Comrades, non-party workers and labouring peasants, join the Party! We promise you no advantages from joining; it is hard work we are calling you to, the work of organising the state. If you are sincere supporters of communism, set about this work boldly, do not fear its novelty and the difficulty it entails, do not be put off by the old prejudice that only those who have received formal training are capable of this work. That is not true. The work of building socialism can and must be directed by rank-and-file workers and labouring peasants in ever-growing numbers.

The mass of the working people are with us. That is where our strength lies. That is the source of the invincibility of world communism. More new workers from among the masses for the ranks of the Party to take an independent part in building the new life-that is our method of combating all difficulties, that is our path to victory.

N. Lenin
October 11, 1919


Endnotes

[1] Party Week was conducted in accordance with the decision of the Eighth Party Congress to enlarge the Party membership. It was carried out in a period of the intense struggle of the Soviet state against foreign military intervention and internal counter-revolution. “To get our Party card in such conditions signified, to a certain extent, becoming a candidate to the Denikin gallows," wrote Bulletin of the CC., R.C.P.(B.) No. 5, December 2, 1919. The first Party Week was held by the Petrograd Party organisation from August 10 to 17 (the second Party Week took place in October-November 1919); the Party Week in the Moscow Gubernia Party organisation was conducted from September 20 to 28. At the end of September the Central Committee sent a circular letter to all Party organisations, in which it stated that as the re-registration and purge was over In almost all Party organisations the C.C. considered it opportune to start admitting new members to the Party. The C.C. stressed that only men and women workers, Red Army men, sailors and peasant men and women should be admitted to the Party during Party Week. In 38 gubernias of the European part of the R.S.F.S.R. alone Party Weeks brought over 200,000 new members, of whom more than half were workers. At the fronts up to 25 per cent of the army and navy personnel joined the Party. Lenin wrote that workers and peasants who entered the Party at such a difficult period made up "a fine and reliable body of leaders of the revolutionary proletariat and of the non-exploiting section of the peasantry”.

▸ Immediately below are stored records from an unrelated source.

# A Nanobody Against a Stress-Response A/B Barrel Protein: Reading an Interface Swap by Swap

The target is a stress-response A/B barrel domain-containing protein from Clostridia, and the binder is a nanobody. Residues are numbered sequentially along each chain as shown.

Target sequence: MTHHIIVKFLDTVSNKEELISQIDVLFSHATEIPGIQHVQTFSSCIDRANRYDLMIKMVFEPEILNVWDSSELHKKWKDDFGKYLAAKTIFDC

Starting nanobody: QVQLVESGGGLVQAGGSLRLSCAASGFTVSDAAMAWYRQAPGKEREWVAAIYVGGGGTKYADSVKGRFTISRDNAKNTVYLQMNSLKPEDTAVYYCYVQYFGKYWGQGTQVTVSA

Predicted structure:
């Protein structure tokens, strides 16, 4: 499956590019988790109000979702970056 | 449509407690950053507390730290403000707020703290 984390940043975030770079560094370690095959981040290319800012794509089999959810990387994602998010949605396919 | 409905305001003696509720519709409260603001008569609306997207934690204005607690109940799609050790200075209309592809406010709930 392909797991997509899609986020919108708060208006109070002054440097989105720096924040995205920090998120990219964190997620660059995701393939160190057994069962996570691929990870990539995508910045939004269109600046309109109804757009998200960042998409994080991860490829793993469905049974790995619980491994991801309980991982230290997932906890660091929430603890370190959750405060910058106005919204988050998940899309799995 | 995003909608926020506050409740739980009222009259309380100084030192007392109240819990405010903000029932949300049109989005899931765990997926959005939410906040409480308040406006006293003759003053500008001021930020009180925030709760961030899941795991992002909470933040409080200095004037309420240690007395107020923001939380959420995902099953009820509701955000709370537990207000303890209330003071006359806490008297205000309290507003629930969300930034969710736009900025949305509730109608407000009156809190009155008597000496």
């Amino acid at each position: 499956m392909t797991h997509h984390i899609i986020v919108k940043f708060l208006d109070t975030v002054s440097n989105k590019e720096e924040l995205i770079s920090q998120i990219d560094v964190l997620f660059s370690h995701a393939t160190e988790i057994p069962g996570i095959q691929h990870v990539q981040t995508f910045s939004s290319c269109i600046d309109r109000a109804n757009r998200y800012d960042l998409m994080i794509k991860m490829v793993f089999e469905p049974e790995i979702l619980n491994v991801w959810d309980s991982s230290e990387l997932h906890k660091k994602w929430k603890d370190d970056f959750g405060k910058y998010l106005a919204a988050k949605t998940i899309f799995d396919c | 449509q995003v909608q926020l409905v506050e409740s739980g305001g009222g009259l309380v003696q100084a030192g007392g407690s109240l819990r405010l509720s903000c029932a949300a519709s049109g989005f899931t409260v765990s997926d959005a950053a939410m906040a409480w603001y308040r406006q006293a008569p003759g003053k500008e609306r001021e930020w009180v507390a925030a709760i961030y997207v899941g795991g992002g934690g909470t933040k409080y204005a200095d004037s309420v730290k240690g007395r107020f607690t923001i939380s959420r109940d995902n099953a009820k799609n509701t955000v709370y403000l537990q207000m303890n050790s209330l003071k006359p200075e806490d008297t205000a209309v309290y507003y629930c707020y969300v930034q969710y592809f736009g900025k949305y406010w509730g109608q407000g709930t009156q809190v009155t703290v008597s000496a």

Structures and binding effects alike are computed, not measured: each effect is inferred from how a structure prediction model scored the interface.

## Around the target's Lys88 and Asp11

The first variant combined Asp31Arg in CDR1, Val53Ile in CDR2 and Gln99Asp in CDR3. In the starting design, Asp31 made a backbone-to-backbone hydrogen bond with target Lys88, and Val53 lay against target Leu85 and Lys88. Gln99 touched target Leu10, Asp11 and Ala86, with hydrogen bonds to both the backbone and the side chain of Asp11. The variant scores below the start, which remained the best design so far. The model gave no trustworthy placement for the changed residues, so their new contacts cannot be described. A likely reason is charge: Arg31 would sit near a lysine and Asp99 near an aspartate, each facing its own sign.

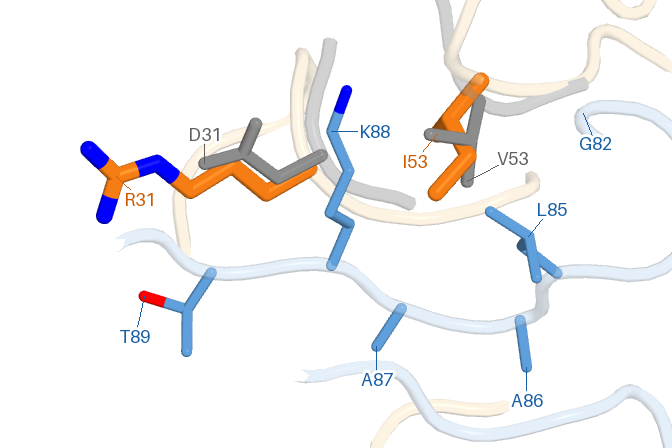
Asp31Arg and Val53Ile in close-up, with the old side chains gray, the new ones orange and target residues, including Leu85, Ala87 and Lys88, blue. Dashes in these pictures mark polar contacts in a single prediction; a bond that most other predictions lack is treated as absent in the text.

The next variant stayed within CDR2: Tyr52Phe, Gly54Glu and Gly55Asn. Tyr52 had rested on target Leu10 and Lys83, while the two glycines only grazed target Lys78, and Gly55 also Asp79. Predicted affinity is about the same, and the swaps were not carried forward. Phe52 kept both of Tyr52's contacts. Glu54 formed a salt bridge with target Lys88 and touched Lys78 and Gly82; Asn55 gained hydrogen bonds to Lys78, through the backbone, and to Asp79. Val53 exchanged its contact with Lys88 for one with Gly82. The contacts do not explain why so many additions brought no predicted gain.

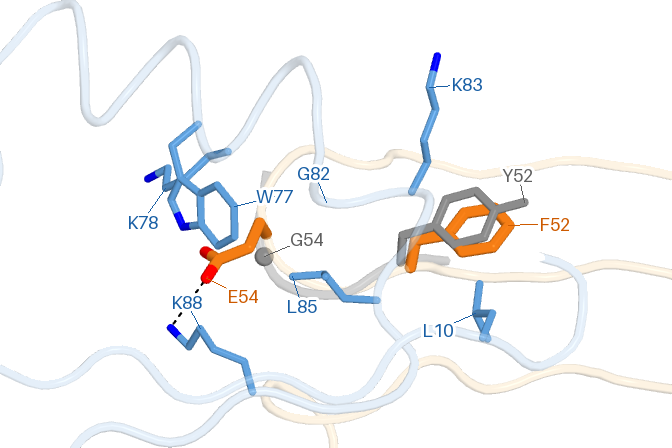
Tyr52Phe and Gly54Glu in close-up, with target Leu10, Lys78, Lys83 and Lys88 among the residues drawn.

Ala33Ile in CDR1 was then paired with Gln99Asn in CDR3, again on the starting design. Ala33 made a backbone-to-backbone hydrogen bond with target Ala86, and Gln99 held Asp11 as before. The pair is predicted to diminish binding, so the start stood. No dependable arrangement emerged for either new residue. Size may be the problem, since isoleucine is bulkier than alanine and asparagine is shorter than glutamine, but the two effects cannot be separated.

[2] The re-registration of Party members was held in May-September 1919 by decision of the Eighth Party Congress which pointed to its necessity and to the need for special measures of control in respect to those members who joined the Party after the October Socialist Revolution. For this purpose a special instruction was worked out by the Central Committee. It said, “The aim of the re-registration is to purge the Party of non-Communist elements, chiefly of persons who wormed their way into the Party because it is the ruling party and who use their position of Party members in their own interests” (Pravda No. 86, April 24, 1919). During re-registration Party members were to return their Party, cards, fill in the questionnaires, and submit the recommendations of two Party members who had been in the Party for not less than six months and whom the Party Committee knew to be reliable Communists. The admittance of new members to the Party was discontinued during re-registration. Party members who wore convicted of behaviour unworthy of Communists, or who violated Party decisions, or did not pay Party dues, or who proved to be deserters were liable to expulsion. This re-registration was the first purge of the Party. As a result Party discipline was strengthened, the Party links with the masses grew stronger and the membership and the fighting capacity of the Party improved.